Directions =
Exact reproduction is required for the lines below starting at the line with "All structures and binding" and ending at the line with "E102T and F105I overlaid", both included. No other lines, and no pictures.

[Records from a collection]
Segment Open
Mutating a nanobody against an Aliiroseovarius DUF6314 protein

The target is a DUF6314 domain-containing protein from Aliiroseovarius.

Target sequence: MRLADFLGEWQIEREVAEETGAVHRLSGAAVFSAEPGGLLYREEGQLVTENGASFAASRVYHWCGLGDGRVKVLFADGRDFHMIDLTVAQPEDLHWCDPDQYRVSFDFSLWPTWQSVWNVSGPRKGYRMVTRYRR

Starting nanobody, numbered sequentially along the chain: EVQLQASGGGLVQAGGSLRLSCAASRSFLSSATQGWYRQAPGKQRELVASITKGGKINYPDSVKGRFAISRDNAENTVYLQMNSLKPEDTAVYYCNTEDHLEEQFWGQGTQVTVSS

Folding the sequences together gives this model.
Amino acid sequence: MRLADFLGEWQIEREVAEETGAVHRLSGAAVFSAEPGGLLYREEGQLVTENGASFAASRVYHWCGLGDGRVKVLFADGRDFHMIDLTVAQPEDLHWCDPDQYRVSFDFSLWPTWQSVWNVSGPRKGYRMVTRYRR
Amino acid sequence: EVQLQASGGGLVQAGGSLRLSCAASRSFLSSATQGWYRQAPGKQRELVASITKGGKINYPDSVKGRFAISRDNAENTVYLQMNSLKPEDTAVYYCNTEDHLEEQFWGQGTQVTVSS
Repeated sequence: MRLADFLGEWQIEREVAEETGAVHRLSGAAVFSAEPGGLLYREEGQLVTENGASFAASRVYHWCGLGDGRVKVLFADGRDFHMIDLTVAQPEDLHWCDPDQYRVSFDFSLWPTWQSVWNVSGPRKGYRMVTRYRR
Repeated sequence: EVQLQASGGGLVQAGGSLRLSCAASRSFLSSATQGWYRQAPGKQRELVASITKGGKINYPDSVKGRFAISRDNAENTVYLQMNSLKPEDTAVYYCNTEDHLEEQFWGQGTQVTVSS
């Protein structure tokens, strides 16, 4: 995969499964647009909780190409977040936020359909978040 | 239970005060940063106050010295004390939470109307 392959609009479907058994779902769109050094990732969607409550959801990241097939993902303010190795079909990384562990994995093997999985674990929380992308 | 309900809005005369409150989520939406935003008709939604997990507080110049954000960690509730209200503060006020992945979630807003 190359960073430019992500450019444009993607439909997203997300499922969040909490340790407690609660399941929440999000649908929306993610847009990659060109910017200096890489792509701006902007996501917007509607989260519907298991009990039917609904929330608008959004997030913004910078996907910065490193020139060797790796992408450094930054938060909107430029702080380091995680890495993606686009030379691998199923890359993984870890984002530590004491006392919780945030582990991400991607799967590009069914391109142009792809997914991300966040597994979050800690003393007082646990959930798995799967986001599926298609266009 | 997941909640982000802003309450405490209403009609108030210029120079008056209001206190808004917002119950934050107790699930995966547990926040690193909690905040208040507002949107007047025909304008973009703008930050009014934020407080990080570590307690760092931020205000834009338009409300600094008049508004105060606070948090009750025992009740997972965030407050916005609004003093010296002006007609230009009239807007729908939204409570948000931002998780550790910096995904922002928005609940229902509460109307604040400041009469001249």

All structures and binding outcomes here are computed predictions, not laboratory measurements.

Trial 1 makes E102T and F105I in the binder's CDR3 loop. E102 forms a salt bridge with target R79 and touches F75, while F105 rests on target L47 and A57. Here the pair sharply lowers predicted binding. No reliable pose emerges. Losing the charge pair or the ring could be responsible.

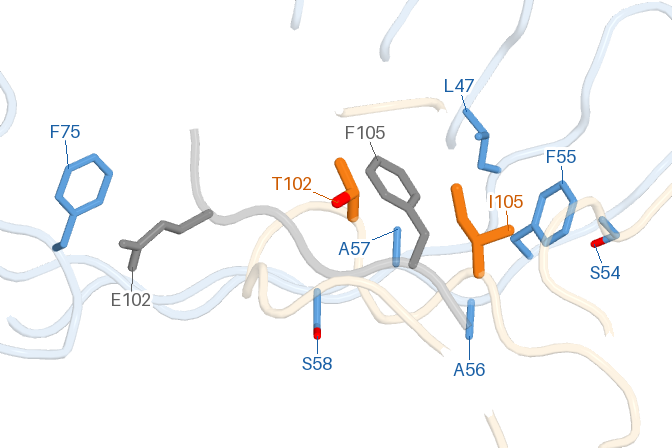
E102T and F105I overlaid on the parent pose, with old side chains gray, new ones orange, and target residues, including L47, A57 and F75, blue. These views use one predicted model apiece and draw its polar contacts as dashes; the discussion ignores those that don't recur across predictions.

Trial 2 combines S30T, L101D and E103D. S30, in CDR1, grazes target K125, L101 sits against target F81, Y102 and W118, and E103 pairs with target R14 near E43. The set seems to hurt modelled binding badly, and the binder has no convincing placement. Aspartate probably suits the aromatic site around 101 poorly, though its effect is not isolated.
Segment Closed
Segment Open
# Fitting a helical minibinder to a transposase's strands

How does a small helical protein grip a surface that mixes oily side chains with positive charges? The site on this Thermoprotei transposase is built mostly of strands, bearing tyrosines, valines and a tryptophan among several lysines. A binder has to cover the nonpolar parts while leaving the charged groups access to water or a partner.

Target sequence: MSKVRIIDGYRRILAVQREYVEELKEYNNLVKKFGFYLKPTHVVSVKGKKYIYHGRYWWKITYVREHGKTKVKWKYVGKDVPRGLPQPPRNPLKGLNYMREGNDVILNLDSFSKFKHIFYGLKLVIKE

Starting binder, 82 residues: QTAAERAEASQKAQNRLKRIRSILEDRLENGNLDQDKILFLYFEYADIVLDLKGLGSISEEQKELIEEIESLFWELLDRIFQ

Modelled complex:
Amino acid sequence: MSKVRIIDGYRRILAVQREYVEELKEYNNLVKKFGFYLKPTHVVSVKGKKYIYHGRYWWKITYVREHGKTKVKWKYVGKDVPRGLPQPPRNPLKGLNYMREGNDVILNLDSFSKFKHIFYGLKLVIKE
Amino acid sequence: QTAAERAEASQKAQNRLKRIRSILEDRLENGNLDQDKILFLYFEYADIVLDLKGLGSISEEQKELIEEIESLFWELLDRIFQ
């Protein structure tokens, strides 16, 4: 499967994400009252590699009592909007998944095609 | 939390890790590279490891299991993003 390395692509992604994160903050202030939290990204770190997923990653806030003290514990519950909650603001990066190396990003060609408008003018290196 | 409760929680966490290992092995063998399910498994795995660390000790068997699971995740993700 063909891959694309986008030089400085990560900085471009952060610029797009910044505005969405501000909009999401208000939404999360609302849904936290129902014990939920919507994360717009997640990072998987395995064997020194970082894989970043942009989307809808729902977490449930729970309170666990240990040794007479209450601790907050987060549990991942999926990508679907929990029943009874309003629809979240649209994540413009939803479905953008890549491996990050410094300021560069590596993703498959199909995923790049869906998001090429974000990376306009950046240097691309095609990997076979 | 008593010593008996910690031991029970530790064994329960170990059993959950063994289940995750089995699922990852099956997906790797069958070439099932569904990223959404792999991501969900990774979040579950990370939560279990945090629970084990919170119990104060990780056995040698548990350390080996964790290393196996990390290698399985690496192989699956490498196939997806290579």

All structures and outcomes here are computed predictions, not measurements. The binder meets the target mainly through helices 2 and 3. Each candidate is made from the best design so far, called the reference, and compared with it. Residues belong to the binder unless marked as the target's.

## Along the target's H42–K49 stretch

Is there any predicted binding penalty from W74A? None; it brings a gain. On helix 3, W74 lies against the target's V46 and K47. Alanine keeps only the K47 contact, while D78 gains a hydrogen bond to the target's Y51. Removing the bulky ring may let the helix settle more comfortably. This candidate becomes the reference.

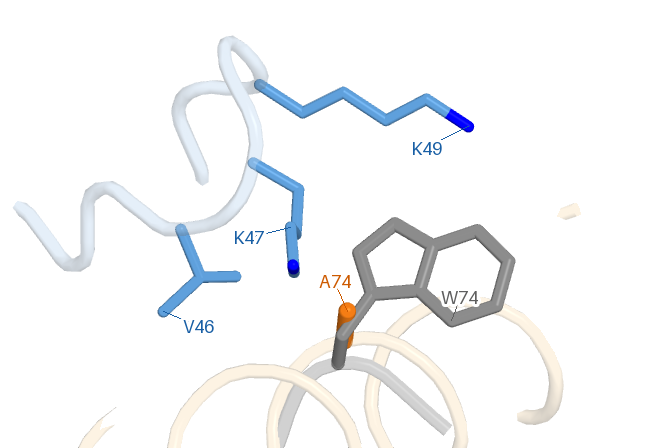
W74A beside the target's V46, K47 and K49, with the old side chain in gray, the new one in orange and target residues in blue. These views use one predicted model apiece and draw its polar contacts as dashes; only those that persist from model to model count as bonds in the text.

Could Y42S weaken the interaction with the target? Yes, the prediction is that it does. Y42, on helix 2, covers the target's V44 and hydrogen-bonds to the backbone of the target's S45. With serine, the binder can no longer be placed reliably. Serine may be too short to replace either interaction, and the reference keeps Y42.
Segment Closed
Reply to the exercise =
All structures and binding outcomes here are computed predictions, not laboratory measurements.

Trial 1 makes E102T and F105I in the binder's CDR3 loop. E102 forms a salt bridge with target R79 and touches F75, while F105 rests on target L47 and A57. Here the pair sharply lowers predicted binding. No reliable pose emerges. Losing the charge pair or the ring could be responsible.

E102T and F105I overlaid on the parent pose, with old side chains gray, new ones orange, and target residues, including L47, A57 and F75, blue. These views use one predicted model apiece and draw its polar contacts as dashes; the discussion ignores those that don't recur across predictions.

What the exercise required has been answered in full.